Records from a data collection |
==*==

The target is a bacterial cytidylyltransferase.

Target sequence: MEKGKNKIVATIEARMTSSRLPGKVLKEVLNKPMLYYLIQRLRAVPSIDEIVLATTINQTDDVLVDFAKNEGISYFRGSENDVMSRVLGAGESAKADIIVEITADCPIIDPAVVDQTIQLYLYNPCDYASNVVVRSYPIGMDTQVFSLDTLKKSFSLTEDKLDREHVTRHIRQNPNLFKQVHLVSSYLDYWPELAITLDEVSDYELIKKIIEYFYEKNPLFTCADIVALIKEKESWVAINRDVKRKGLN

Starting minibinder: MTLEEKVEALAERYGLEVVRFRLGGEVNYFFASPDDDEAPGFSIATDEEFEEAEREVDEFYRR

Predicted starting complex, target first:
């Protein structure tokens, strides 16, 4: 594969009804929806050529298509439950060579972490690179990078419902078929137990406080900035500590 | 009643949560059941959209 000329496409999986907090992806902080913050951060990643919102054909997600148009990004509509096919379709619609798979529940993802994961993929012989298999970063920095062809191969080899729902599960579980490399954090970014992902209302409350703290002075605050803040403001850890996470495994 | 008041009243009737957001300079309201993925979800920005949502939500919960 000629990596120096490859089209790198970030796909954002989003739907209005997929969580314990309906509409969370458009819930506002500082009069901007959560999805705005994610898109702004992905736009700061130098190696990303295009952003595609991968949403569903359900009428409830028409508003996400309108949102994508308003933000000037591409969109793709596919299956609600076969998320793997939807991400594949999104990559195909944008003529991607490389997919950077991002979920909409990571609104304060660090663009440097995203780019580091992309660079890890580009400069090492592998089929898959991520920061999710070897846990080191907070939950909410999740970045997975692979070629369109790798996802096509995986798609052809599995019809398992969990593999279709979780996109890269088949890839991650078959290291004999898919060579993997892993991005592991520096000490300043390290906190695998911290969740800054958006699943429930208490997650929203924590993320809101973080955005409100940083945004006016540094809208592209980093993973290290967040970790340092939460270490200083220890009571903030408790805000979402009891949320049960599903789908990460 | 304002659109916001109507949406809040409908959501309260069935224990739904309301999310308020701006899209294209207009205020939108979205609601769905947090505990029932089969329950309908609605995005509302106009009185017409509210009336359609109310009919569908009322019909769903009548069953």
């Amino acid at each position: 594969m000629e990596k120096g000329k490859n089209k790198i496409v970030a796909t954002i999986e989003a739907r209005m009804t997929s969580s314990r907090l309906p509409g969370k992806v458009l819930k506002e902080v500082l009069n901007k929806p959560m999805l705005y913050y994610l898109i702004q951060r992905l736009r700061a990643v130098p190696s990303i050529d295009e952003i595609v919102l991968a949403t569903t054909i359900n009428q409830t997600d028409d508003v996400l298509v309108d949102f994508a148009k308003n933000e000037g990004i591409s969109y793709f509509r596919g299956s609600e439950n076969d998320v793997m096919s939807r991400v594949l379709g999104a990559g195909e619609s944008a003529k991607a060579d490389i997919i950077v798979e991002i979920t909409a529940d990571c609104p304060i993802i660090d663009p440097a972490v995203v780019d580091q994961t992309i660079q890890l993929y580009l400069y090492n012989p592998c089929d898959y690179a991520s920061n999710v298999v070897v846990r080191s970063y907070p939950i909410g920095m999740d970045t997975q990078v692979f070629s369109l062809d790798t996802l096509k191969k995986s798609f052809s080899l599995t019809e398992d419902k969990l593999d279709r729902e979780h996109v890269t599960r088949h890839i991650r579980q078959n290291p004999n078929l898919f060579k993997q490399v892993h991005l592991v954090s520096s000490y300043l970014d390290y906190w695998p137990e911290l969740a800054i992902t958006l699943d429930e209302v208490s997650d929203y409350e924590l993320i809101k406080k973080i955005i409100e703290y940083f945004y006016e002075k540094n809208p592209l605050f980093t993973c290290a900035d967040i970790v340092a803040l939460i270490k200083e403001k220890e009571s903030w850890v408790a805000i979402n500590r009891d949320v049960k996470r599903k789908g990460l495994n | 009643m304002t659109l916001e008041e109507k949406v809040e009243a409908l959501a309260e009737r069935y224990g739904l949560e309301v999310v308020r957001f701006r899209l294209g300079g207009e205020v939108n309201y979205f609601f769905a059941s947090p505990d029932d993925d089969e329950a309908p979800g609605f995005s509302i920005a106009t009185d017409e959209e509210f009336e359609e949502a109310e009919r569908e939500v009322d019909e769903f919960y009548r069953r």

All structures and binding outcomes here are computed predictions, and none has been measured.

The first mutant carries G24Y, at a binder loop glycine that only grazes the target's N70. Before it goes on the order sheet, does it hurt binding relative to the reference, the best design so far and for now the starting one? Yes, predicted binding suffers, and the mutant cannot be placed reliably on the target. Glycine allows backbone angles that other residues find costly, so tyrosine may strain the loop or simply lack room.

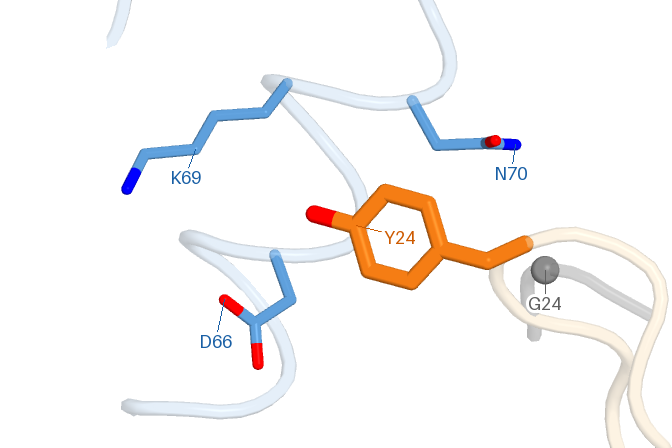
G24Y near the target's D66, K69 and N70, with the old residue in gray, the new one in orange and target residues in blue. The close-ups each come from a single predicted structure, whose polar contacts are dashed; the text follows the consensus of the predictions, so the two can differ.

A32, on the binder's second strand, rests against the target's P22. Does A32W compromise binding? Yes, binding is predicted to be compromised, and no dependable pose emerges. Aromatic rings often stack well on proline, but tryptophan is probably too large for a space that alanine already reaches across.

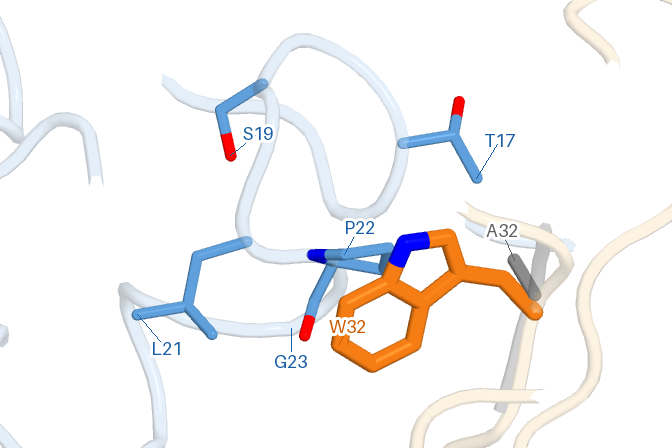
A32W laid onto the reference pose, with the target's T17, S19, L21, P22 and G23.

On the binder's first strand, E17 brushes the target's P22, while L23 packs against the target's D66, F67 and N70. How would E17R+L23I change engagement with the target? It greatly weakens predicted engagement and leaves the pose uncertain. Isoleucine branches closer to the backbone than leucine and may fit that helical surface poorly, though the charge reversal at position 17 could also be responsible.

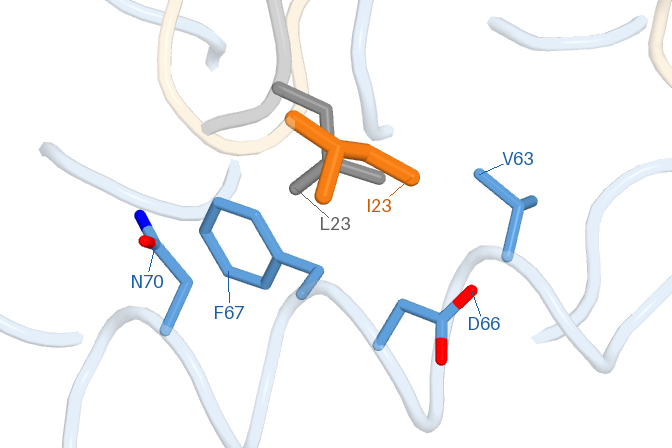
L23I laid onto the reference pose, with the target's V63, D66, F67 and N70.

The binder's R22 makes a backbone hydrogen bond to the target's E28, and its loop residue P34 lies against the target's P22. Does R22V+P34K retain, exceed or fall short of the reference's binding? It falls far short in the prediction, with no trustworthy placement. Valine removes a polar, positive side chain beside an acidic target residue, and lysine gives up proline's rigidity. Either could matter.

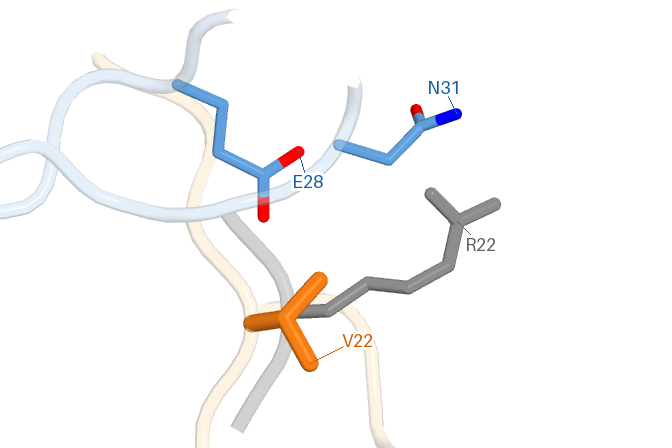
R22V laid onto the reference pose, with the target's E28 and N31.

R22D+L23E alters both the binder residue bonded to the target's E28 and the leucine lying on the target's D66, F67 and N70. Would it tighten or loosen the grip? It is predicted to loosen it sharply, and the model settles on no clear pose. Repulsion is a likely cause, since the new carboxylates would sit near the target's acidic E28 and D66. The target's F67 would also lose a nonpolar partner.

==*==

What you should do | The copy must reproduce every entry exactly while excluding all pictures.

Exercise result |
The target is a bacterial cytidylyltransferase.

Target sequence: MEKGKNKIVATIEARMTSSRLPGKVLKEVLNKPMLYYLIQRLRAVPSIDEIVLATTINQTDDVLVDFAKNEGISYFRGSENDVMSRVLGAGESAKADIIVEITADCPIIDPAVVDQTIQLYLYNPCDYASNVVVRSYPIGMDTQVFSLDTLKKSFSLTEDKLDREHVTRHIRQNPNLFKQVHLVSSYLDYWPELAITLDEVSDYELIKKIIEYFYEKNPLFTCADIVALIKEKESWVAINRDVKRKGLN

Starting minibinder: MTLEEKVEALAERYGLEVVRFRLGGEVNYFFASPDDDEAPGFSIATDEEFEEAEREVDEFYRR

Predicted starting complex, target first:
């Protein structure tokens, strides 16, 4: 594969009804929806050529298509439950060579972490690179990078419902078929137990406080900035500590 | 009643949560059941959209 000329496409999986907090992806902080913050951060990643919102054909997600148009990004509509096919379709619609798979529940993802994961993929012989298999970063920095062809191969080899729902599960579980490399954090970014992902209302409350703290002075605050803040403001850890996470495994 | 008041009243009737957001300079309201993925979800920005949502939500919960 000629990596120096490859089209790198970030796909954002989003739907209005997929969580314990309906509409969370458009819930506002500082009069901007959560999805705005994610898109702004992905736009700061130098190696990303295009952003595609991968949403569903359900009428409830028409508003996400309108949102994508308003933000000037591409969109793709596919299956609600076969998320793997939807991400594949999104990559195909944008003529991607490389997919950077991002979920909409990571609104304060660090663009440097995203780019580091992309660079890890580009400069090492592998089929898959991520920061999710070897846990080191907070939950909410999740970045997975692979070629369109790798996802096509995986798609052809599995019809398992969990593999279709979780996109890269088949890839991650078959290291004999898919060579993997892993991005592991520096000490300043390290906190695998911290969740800054958006699943429930208490997650929203924590993320809101973080955005409100940083945004006016540094809208592209980093993973290290967040970790340092939460270490200083220890009571903030408790805000979402009891949320049960599903789908990460 | 304002659109916001109507949406809040409908959501309260069935224990739904309301999310308020701006899209294209207009205020939108979205609601769905947090505990029932089969329950309908609605995005509302106009009185017409509210009336359609109310009919569908009322019909769903009548069953």
């Amino acid at each position: 594969m000629e990596k120096g000329k490859n089209k790198i496409v970030a796909t954002i999986e989003a739907r209005m009804t997929s969580s314990r907090l309906p509409g969370k992806v458009l819930k506002e902080v500082l009069n901007k929806p959560m999805l705005y913050y994610l898109i702004q951060r992905l736009r700061a990643v130098p190696s990303i050529d295009e952003i595609v919102l991968a949403t569903t054909i359900n009428q409830t997600d028409d508003v996400l298509v309108d949102f994508a148009k308003n933000e000037g990004i591409s969109y793709f509509r596919g299956s609600e439950n076969d998320v793997m096919s939807r991400v594949l379709g999104a990559g195909e619609s944008a003529k991607a060579d490389i997919i950077v798979e991002i979920t909409a529940d990571c609104p304060i993802i660090d663009p440097a972490v995203v780019d580091q994961t992309i660079q890890l993929y580009l400069y090492n012989p592998c089929d898959y690179a991520s920061n999710v298999v070897v846990r080191s970063y907070p939950i909410g920095m999740d970045t997975q990078v692979f070629s369109l062809d790798t996802l096509k191969k995986s798609f052809s080899l599995t019809e398992d419902k969990l593999d279709r729902e979780h996109v890269t599960r088949h890839i991650r579980q078959n290291p004999n078929l898919f060579k993997q490399v892993h991005l592991v954090s520096s000490y300043l970014d390290y906190w695998p137990e911290l969740a800054i992902t958006l699943d429930e209302v208490s997650d929203y409350e924590l993320i809101k406080k973080i955005i409100e703290y940083f945004y006016e002075k540094n809208p592209l605050f980093t993973c290290a900035d967040i970790v340092a803040l939460i270490k200083e403001k220890e009571s903030w850890v408790a805000i979402n500590r009891d949320v049960k996470r599903k789908g990460l495994n | 009643m304002t659109l916001e008041e109507k949406v809040e009243a409908l959501a309260e009737r069935y224990g739904l949560e309301v999310v308020r957001f701006r899209l294209g300079g207009e205020v939108n309201y979205f609601f769905a059941s947090p505990d029932d993925d089969e329950a309908p979800g609605f995005s509302i920005a106009t009185d017409e959209e509210f009336e359609e949502a109310e009919r569908e939500v009322d019909e769903f919960y009548r069953r």

All structures and binding outcomes here are computed predictions, and none has been measured.

The first mutant carries G24Y, at a binder loop glycine that only grazes the target's N70. Before it goes on the order sheet, does it hurt binding relative to the reference, the best design so far and for now the starting one? Yes, predicted binding suffers, and the mutant cannot be placed reliably on the target. Glycine allows backbone angles that other residues find costly, so tyrosine may strain the loop or simply lack room.

G24Y near the target's D66, K69 and N70, with the old residue in gray, the new one in orange and target residues in blue. The close-ups each come from a single predicted structure, whose polar contacts are dashed; the text follows the consensus of the predictions, so the two can differ.

A32, on the binder's second strand, rests against the target's P22. Does A32W compromise binding? Yes, binding is predicted to be compromised, and no dependable pose emerges. Aromatic rings often stack well on proline, but tryptophan is probably too large for a space that alanine already reaches across.

A32W laid onto the reference pose, with the target's T17, S19, L21, P22 and G23.

On the binder's first strand, E17 brushes the target's P22, while L23 packs against the target's D66, F67 and N70. How would E17R+L23I change engagement with the target? It greatly weakens predicted engagement and leaves the pose uncertain. Isoleucine branches closer to the backbone than leucine and may fit that helical surface poorly, though the charge reversal at position 17 could also be responsible.

L23I laid onto the reference pose, with the target's V63, D66, F67 and N70.

The binder's R22 makes a backbone hydrogen bond to the target's E28, and its loop residue P34 lies against the target's P22. Does R22V+P34K retain, exceed or fall short of the reference's binding? It falls far short in the prediction, with no trustworthy placement. Valine removes a polar, positive side chain beside an acidic target residue, and lysine gives up proline's rigidity. Either could matter.

R22V laid onto the reference pose, with the target's E28 and N31.

R22D+L23E alters both the binder residue bonded to the target's E28 and the leucine lying on the target's D66, F67 and N70. Would it tighten or loosen the grip? It is predicted to loosen it sharply, and the model settles on no clear pose. Repulsion is a likely cause, since the new carboxylates would sit near the target's acidic E28 and D66. The target's F67 would also lose a nonpolar partner.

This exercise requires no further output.